Joy - Alles außer gewöhnlich

Joy - Alles außer gewöhnlich





Bist du hart genug?

Vater Rudy (Robert De Niro) ist wieder zu Hause, denn seine bisherige Lebensabschnittspartnerin kann nichts mehr mit ihm anfangen. Frustriert zerschlägt der Alte Porzellan. Tochter Joy (Jennifer Lawrence) kehrt die Scherben zusammen, kommt zu spät zur Arbeit und verliert ihren Job an einer Airline-Rezeption. Auf der Jacht von Rudys Neuer fällt Joy ein Rotweinglas aufs Deck. Während die anderen feiern, wischt sie auf und holt sich blutige Hände. Da kommt ihr die Idee für den magischen Wischmop. Wie schwer sich dennoch die Verpuppung vom Familienfaktotum zur Businessfrau gestaltet, zeichnet David O. Russells "Joy - Alles außer gewöhnlich" nach einer wahren Geschichte meist schonungslos und schließlich kitschig nach.

Dass sich der Film einer mutigen und innovativen Frau widmet, wie die Schriftbilder nach dem Vorspann verkünden, geht zunächst in den Wimmelbildern des Anfangs unter. Hochtalentiert hat Joy als kleines Mädchen (Isabella Crovetti-Cramp) Figuren aus Papier gebastelt, die Papa Rudy kaputt machte, weil so ein Quatsch für die Tochter eines Werkstattbesitzers nicht in Frage kam. Mutter Terry (Virginia Madsen) liegt bloß auf dem Bett und guckt Soap Operas. Jahre später sorgt die jetzt erwachsene, aber immer noch junge Joy für das Einkommen, zieht zwei Kinder auf, beherbergt im Keller ihren Ex-Mann Tony (Édgar Ramírez) und reibt sich auch sonst für die Familie auf, ohne die geringste Achtung zu erfahren. Außer von Oma Mimi (Diane Ladd). Doch verheißt es nicht ein schlimmes Ende, wenn eine Großmutter aus dem Off das Leben ihrer Enkelin erzählt?

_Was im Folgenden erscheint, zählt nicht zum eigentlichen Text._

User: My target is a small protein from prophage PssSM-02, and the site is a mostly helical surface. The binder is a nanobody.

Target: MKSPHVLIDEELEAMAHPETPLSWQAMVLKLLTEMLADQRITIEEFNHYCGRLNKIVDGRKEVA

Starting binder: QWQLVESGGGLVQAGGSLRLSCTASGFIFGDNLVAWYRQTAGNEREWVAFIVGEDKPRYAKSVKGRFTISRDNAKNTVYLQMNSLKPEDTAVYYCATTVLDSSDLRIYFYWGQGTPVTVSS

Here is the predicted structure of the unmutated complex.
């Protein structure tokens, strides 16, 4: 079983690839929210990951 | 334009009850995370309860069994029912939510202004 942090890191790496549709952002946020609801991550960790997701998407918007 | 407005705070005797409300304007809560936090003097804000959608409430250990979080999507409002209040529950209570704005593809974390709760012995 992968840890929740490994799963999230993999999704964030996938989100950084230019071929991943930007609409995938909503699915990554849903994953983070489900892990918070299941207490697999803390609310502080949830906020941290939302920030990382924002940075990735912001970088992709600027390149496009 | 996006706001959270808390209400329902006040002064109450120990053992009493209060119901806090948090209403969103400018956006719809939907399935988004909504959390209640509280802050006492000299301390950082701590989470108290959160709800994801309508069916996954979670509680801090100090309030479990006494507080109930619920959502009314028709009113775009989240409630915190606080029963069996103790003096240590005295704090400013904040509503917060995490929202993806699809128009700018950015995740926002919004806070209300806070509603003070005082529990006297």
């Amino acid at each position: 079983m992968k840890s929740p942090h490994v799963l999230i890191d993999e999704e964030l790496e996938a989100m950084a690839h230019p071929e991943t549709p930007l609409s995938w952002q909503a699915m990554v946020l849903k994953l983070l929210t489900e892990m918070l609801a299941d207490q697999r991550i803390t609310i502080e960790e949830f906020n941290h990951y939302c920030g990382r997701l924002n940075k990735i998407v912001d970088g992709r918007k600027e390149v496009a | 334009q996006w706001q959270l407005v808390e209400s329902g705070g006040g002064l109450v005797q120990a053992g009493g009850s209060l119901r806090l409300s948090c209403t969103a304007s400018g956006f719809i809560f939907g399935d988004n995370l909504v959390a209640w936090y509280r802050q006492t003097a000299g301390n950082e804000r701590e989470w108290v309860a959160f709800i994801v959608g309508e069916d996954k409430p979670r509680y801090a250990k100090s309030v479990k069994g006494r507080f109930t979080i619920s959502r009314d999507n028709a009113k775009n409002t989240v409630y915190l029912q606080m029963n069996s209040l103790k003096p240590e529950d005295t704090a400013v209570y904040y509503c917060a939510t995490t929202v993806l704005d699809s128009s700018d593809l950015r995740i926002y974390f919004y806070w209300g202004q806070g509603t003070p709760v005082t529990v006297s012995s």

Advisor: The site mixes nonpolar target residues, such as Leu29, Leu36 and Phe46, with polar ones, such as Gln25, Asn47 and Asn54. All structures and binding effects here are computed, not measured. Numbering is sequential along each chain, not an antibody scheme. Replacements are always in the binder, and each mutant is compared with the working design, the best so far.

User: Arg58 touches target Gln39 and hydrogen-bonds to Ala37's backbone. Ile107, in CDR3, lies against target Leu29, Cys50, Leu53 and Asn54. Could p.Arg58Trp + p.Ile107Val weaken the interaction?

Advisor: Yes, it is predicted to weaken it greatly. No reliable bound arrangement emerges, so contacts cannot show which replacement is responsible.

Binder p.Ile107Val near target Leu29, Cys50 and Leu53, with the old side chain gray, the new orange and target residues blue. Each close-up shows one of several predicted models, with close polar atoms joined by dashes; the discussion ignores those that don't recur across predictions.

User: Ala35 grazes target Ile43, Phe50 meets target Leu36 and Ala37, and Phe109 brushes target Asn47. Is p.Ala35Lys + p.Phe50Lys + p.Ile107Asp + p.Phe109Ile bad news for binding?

Regisseur und Autor David O. Russell reizt das Spiel mit der Wahrscheinlichkeit des Scheiterns und der Unwahrscheinlichkeit des Erfolgs seiner Heldin weidlich aus. Die blutigen Hände sind eine harte Realität, die Joy nur durch einen Albtraum überwinden kann: Darin hält ihr das kleine Mädchen, das sie einmal war, vor, ihr Potenzial nicht zu nutzen. Um ihr Leben zu ändern, muss Joy zu dem werden, was sie ist. Aber wer ist Joy eigentlich? Eine hervorragende Erfinderin, die mit einem flexiblen, superaufsaugenden Wischmop Millionen Hausfrauen glücklich machen wird? Oder eine Versagerin, wie Rudy seufzend meint, während seine reiche Freundin Trudy (Isabella Rossellini) Joy nachsagt, fürs Geschäft nicht hart genug zu sein?

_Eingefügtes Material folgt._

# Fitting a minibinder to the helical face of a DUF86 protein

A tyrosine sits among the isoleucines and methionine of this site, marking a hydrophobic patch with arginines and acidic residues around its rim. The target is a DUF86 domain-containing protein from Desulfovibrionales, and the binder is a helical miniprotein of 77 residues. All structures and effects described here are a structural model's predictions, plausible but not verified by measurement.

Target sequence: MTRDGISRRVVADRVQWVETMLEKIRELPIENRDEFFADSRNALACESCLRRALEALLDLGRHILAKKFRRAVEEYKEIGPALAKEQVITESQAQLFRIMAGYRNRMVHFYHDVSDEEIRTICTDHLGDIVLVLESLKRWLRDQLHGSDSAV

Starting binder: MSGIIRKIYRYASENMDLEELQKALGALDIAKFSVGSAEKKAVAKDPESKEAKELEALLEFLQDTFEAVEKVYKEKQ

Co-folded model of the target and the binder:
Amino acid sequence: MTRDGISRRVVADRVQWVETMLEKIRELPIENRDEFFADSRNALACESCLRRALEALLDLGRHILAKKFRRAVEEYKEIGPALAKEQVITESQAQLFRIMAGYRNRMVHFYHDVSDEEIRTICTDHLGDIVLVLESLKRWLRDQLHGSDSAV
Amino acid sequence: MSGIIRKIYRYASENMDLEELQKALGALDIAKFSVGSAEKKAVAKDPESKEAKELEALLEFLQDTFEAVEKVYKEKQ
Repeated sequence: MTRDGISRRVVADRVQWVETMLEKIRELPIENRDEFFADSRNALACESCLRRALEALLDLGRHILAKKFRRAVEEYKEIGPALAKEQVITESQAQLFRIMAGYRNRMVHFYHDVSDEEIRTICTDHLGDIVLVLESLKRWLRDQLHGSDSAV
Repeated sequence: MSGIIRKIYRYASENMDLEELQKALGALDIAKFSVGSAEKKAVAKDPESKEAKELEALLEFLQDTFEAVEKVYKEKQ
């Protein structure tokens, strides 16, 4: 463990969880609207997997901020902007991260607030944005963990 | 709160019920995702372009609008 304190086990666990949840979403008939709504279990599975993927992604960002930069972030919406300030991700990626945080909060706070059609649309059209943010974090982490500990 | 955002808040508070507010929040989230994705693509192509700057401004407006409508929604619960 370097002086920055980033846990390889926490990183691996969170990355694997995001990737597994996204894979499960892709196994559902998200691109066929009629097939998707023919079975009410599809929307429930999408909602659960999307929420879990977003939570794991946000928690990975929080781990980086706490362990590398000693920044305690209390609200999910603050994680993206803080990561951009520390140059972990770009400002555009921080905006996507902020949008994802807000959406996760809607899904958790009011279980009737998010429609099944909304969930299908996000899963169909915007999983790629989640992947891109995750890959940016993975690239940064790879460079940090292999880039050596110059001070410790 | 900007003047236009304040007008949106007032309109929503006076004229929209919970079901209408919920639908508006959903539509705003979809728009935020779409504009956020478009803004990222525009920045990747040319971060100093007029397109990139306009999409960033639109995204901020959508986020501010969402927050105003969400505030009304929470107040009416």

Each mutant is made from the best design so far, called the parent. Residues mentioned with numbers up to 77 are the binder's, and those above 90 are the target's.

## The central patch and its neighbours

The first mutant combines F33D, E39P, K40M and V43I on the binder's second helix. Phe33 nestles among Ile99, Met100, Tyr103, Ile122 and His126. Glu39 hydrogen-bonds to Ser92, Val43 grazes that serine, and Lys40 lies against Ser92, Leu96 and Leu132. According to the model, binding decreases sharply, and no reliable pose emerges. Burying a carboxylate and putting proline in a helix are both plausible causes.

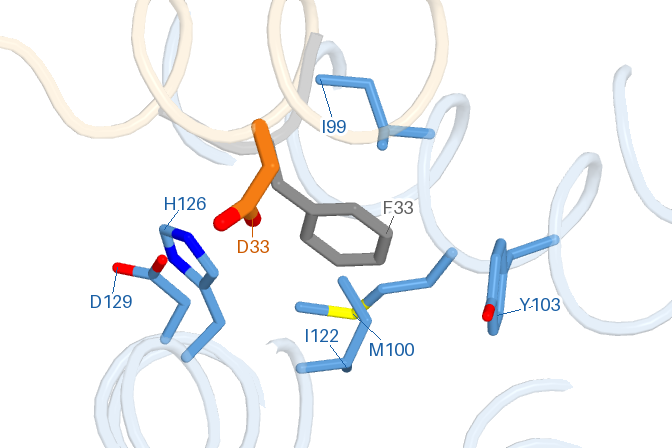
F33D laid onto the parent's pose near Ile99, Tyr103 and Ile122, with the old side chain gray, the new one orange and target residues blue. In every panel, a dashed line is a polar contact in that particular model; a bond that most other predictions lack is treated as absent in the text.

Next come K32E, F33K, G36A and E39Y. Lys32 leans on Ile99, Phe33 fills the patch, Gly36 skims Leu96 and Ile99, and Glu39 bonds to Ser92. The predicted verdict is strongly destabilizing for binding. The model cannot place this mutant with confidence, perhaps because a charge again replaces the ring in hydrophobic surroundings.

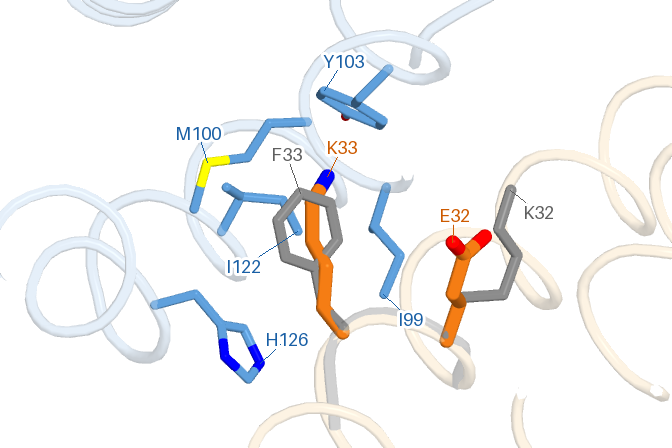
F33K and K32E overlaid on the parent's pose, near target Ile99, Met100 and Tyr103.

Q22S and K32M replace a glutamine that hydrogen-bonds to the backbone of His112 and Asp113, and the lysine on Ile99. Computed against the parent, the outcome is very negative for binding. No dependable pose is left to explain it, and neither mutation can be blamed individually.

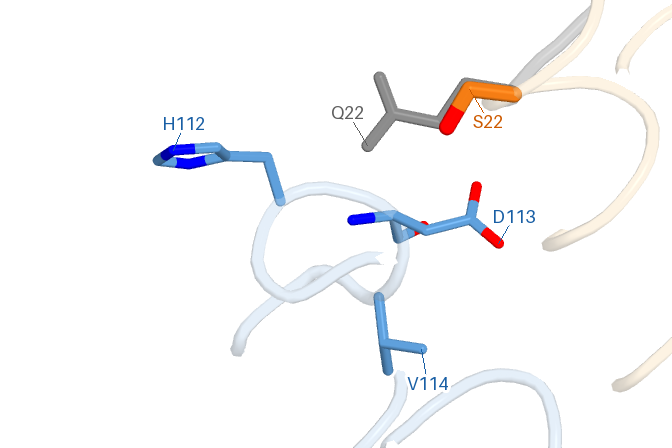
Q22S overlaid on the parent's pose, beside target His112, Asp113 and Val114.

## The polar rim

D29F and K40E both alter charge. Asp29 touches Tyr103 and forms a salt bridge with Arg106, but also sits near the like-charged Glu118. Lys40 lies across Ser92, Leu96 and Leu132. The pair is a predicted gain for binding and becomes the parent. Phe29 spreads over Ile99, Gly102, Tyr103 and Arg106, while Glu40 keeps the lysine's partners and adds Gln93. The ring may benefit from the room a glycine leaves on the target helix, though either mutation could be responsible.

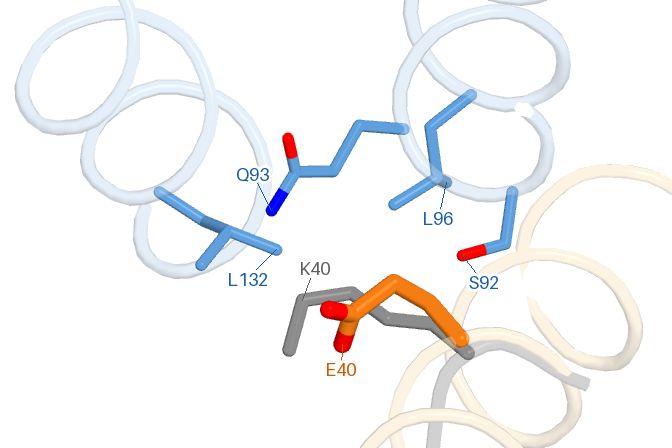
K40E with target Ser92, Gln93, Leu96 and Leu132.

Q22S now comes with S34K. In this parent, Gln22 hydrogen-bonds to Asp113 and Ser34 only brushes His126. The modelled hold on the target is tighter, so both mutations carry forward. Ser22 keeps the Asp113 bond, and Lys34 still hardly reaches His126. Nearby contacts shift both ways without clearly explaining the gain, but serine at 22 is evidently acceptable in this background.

Für den Auftritt beim Shoppingsender QVC zieht Joy das aufoktroyierte kleine Schwarze aus und ihre Jeans mit darüberhängender weißer Bluse wieder an. "Das bin ich", erklärt sie entschieden dem völlig entgeisterten Geschäftsführer Neil Walker (Bradley Cooper). Obwohl der Ausflug in den Verkauf per TV beträchtliche Filmzeit beansprucht, will Russell in dieser Art von Showbusiness doch noch nicht die Selbstfindung für Joy sehen. Die ersten verkauften Mops bringen überraschende wirtschaftliche Probleme, ein womöglich ruinöser Patentstreit entbrennt, und die familiäre Unterdrückungsmaschine arbeitet wieder gegen Joy. Alles ist wie auf Anfang gesetzt, als Joy vergeblich ihren Mop in den Läden lancieren will.

Dass im Geschäft nichts endgültig erreicht, sondern alles immer wieder von Neuem zu erringen ist, zeigt der Film glänzend. Damit Joy der Herausforderung gewachsen ist, lässt Jennifer Lawrence sie zwar weinen, aber auch einen eisenharten Blick annehmen und leicht breitbeinig stehen in schwarzblauer Lederjacke, schwarzem Hemd und blauen Jeans, die Hände bereit, imaginäre Colts zu ziehen. So viel Kino hätte genügt. Auf die religiöse Überhöhung am Schluss hingegen ließe sich gut verzichten.